Alaska fishermen are poised to dip their nets into the biggest harvest of Sitka herring since statehood, but it's not clear if their only customer -- Japan -- has any appetite for the high-end product.
The multimillion-dollar herring fishery is just one of the numerous examples of how Japan's deepening humanitarian, economic and nuclear crisis is likely to affect trade relations between the two countries in the coming year.
Japan is Alaska's biggest trade partner, receiving $1.2 billion-worth of Alaska products -- mostly seafood, liquefied natural gas and minerals -- last year. Also, Alaska is a major destination for Japanese tourists in the summer and winter months. Some Japanese tourists have canceled their trips to Alaska in recent days, Alaska tour operators said.
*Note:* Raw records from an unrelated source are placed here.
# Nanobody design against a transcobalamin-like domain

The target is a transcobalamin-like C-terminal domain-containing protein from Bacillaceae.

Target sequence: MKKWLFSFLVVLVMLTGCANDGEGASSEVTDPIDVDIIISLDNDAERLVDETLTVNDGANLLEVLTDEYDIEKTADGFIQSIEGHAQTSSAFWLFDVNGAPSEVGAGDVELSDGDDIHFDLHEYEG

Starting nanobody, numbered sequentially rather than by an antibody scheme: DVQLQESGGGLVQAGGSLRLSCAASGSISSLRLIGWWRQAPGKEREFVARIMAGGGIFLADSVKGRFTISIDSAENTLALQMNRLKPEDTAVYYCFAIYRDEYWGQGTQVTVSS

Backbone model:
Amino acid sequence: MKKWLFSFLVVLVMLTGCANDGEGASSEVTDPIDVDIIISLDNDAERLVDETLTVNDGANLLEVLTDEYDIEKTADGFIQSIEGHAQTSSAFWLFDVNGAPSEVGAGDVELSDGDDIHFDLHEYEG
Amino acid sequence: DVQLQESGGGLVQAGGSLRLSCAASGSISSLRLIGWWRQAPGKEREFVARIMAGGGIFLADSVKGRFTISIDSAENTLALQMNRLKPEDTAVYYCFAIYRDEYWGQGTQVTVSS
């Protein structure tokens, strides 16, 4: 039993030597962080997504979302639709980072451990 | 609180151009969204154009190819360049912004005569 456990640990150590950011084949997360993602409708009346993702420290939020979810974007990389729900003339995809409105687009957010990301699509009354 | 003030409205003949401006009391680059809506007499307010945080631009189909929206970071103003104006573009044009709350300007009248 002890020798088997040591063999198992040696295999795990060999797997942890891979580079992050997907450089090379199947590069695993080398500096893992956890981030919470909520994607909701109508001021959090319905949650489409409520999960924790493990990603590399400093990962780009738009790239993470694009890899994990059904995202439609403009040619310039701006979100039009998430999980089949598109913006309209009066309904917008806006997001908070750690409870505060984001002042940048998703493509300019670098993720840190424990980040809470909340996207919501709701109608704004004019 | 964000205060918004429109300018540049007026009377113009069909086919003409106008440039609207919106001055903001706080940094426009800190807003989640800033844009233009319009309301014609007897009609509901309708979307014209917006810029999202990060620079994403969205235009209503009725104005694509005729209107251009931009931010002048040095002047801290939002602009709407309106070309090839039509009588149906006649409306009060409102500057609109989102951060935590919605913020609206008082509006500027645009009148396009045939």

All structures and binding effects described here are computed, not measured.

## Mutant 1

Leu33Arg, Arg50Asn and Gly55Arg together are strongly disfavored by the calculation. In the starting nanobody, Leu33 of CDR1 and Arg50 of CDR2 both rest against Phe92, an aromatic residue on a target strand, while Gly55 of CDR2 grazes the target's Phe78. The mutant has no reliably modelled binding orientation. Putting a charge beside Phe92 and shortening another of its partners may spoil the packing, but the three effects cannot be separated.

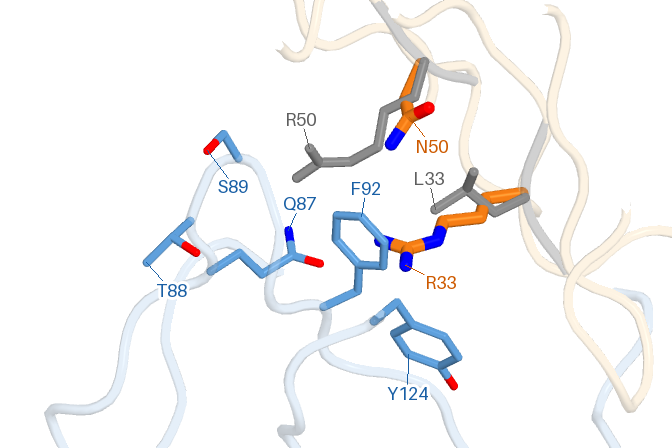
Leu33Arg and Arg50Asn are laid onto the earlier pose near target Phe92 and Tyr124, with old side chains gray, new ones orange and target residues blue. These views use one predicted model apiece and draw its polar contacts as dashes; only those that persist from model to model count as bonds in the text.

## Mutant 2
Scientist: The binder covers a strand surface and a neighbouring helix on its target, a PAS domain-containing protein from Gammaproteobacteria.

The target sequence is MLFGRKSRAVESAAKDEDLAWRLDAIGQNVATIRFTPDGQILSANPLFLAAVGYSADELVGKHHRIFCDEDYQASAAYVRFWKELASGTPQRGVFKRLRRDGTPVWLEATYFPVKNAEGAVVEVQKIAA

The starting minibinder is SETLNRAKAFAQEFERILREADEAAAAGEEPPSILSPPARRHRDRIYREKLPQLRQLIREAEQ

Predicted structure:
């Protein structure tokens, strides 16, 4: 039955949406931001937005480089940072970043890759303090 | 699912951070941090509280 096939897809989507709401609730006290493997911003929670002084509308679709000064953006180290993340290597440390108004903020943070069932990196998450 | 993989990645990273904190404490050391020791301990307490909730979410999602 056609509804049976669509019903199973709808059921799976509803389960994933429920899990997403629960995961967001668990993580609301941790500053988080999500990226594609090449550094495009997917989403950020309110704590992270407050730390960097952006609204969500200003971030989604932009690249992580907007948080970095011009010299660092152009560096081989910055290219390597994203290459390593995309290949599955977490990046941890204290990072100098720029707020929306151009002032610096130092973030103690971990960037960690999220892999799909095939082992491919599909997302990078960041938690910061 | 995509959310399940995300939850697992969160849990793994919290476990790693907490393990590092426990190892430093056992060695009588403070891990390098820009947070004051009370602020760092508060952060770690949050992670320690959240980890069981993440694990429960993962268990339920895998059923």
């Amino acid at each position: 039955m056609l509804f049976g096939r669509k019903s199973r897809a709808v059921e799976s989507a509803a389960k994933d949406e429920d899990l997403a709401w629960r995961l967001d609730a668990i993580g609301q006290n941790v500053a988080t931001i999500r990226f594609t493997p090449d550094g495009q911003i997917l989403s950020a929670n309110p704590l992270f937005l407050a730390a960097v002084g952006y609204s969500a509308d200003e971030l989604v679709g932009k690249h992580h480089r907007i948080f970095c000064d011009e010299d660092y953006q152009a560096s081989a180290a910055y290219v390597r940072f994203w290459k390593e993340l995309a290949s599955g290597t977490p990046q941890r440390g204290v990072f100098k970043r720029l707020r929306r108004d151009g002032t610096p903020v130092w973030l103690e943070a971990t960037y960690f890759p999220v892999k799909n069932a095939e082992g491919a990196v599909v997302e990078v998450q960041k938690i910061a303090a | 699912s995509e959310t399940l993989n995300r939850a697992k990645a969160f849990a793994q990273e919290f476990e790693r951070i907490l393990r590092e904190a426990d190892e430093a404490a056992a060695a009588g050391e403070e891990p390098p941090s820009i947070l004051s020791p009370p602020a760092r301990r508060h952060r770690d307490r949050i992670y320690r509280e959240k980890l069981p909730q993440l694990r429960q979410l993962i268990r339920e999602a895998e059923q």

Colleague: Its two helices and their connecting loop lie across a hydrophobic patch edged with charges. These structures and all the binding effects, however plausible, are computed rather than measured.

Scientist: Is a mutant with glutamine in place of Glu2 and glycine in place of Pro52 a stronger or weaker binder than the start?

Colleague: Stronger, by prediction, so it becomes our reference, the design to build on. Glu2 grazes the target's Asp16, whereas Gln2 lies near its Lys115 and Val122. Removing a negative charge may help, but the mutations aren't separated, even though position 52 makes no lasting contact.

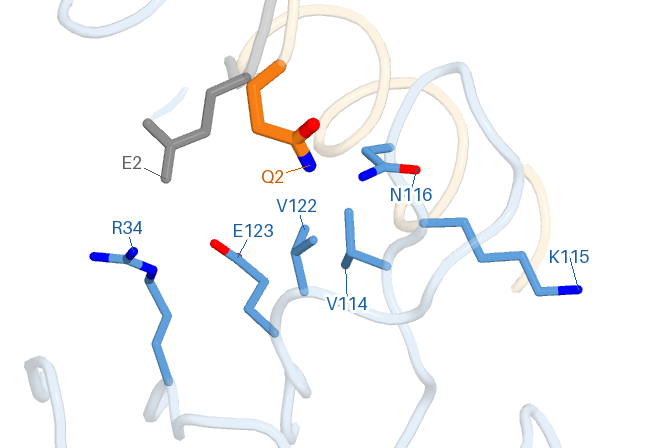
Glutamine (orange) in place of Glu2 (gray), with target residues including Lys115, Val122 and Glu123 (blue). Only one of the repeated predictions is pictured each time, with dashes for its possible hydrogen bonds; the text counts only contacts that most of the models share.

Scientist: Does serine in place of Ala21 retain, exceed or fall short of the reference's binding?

Alaska firms have struggled to contact their customers in Japan since the massive earthquake and tsunamis last Friday, said Greg Wolf, executive director of the World Trade Council Alaska.
"Right now, our biggest concern is humanitarian," Wolf said, noting that Alaska's ties to Japan go back decades. After World War II, Japan's first overseas investment was in Southeast Alaska's former pulp mills. In the 1960s, Japan was the first foreign nation to open a trade office in Alaska, he said.
Japan's Alaska consul, Hideo Fujita, said it is impossible to guess at the trade consequences for his country and Alaska until all the damage is calculated.